ほどよく裸になって著者自らをさらけ出す--『ドストエフスキーとの59の旅』を書いた亀山郁夫氏(東京外国語大学学長)に聞く

ほどよく裸になって著者自らをさらけ出す--『ドストエフスキーとの59の旅』を書いた亀山郁夫氏(東京外国語大学学長)に聞く

新訳『カラマーゾフの兄弟』で名作を蘇らせた著者が、自分自身の人生、現代日本の世情に照らしながら、ドストエフスキーの原点を明らかにしていく。

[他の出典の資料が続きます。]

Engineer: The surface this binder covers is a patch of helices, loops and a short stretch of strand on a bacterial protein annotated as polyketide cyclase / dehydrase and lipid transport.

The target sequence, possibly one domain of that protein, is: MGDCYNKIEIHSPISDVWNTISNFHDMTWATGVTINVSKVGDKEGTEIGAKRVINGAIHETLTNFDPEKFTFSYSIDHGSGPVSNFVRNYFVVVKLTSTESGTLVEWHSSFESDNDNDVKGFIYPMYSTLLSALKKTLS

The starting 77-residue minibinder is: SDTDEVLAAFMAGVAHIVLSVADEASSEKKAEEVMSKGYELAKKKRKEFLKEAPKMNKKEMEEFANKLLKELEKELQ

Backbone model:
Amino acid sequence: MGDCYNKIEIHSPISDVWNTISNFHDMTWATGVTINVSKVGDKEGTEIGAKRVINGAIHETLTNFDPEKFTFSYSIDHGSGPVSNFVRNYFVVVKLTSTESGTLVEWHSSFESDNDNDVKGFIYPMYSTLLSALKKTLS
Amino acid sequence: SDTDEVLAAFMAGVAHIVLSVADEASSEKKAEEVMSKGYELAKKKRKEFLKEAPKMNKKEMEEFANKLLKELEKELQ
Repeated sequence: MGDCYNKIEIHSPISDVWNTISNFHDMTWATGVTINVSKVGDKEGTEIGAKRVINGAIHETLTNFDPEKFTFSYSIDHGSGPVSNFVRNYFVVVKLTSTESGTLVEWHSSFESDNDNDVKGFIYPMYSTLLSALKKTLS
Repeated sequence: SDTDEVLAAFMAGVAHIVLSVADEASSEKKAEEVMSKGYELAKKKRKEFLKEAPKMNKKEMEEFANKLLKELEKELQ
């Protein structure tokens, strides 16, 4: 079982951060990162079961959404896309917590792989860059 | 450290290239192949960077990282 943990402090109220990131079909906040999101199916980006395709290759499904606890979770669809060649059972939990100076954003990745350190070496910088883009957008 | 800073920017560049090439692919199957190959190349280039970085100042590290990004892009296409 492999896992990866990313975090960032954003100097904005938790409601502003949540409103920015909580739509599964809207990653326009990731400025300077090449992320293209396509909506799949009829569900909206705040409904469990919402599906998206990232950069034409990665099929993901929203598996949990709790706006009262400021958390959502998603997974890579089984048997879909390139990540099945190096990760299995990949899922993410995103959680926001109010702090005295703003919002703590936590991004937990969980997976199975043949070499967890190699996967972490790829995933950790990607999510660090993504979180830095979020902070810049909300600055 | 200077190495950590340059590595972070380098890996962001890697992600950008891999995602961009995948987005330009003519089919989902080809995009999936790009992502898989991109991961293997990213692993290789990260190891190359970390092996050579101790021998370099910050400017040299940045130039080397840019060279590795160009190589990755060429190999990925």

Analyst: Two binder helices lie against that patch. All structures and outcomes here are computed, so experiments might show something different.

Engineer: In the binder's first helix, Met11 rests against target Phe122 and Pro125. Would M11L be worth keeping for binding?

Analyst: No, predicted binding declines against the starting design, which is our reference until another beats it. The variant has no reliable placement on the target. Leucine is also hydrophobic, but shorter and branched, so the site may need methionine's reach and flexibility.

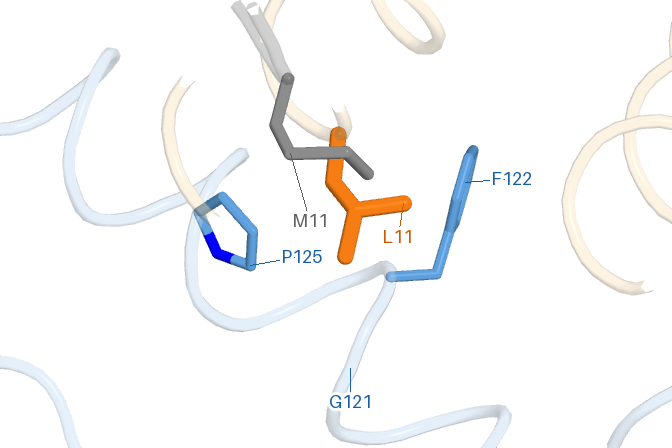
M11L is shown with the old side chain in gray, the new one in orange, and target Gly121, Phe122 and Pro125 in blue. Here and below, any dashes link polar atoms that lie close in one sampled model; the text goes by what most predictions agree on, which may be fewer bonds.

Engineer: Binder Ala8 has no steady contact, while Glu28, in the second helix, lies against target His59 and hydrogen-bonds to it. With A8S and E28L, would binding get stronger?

--「ドストエフスキー体験」は日本の作家の作品に多いですね。

この2~3年、日本の現代作家を集中的に読んできたが、ドストエフスキーをあらためて意識して書き始めているのではないか。さかのぼれば三島由紀夫。大江健三郎から村上春樹、高村薫。辻原登にもある。この本で彼らの作品の中に隠されているドストエフスキーの謎めいたモチーフを断片的に拾い上げた。

--モチーフとは。

「二枚舌」と「父殺し」がテーマ。この本で基本的にドストエフスキーの二枚舌性と父殺しを二つの軸に据えながら、自分自身の中にある同じような資質を発見する。「自伝的なエッセー」といえるのだろうが、私がそれを書いて何になるという思いもなくはない。ただ純粋に、ドストエフスキーとの対話の中で、一人の人間がこうやって生きてきたという事実を読んでもらえたらうれしい。

--「黙過」という言葉も散見されます。

黙過もテーマだ。ただし、父殺しと黙過には類似性がある。『カラマーゾフの兄弟』で父親が殺される。それを知っていながら何もしない、黙過する。黙過は、ドストエフスキーの場合、父殺しの延長上にある。

キーワードを立てながら、つねに考える。それが大事だと思っている。黙過は、人が不幸になるのがわかっていて見過ごす、不作為の罪にも結びつく。そこから人間の意識の深層における罪の問題に及んでいくことになる。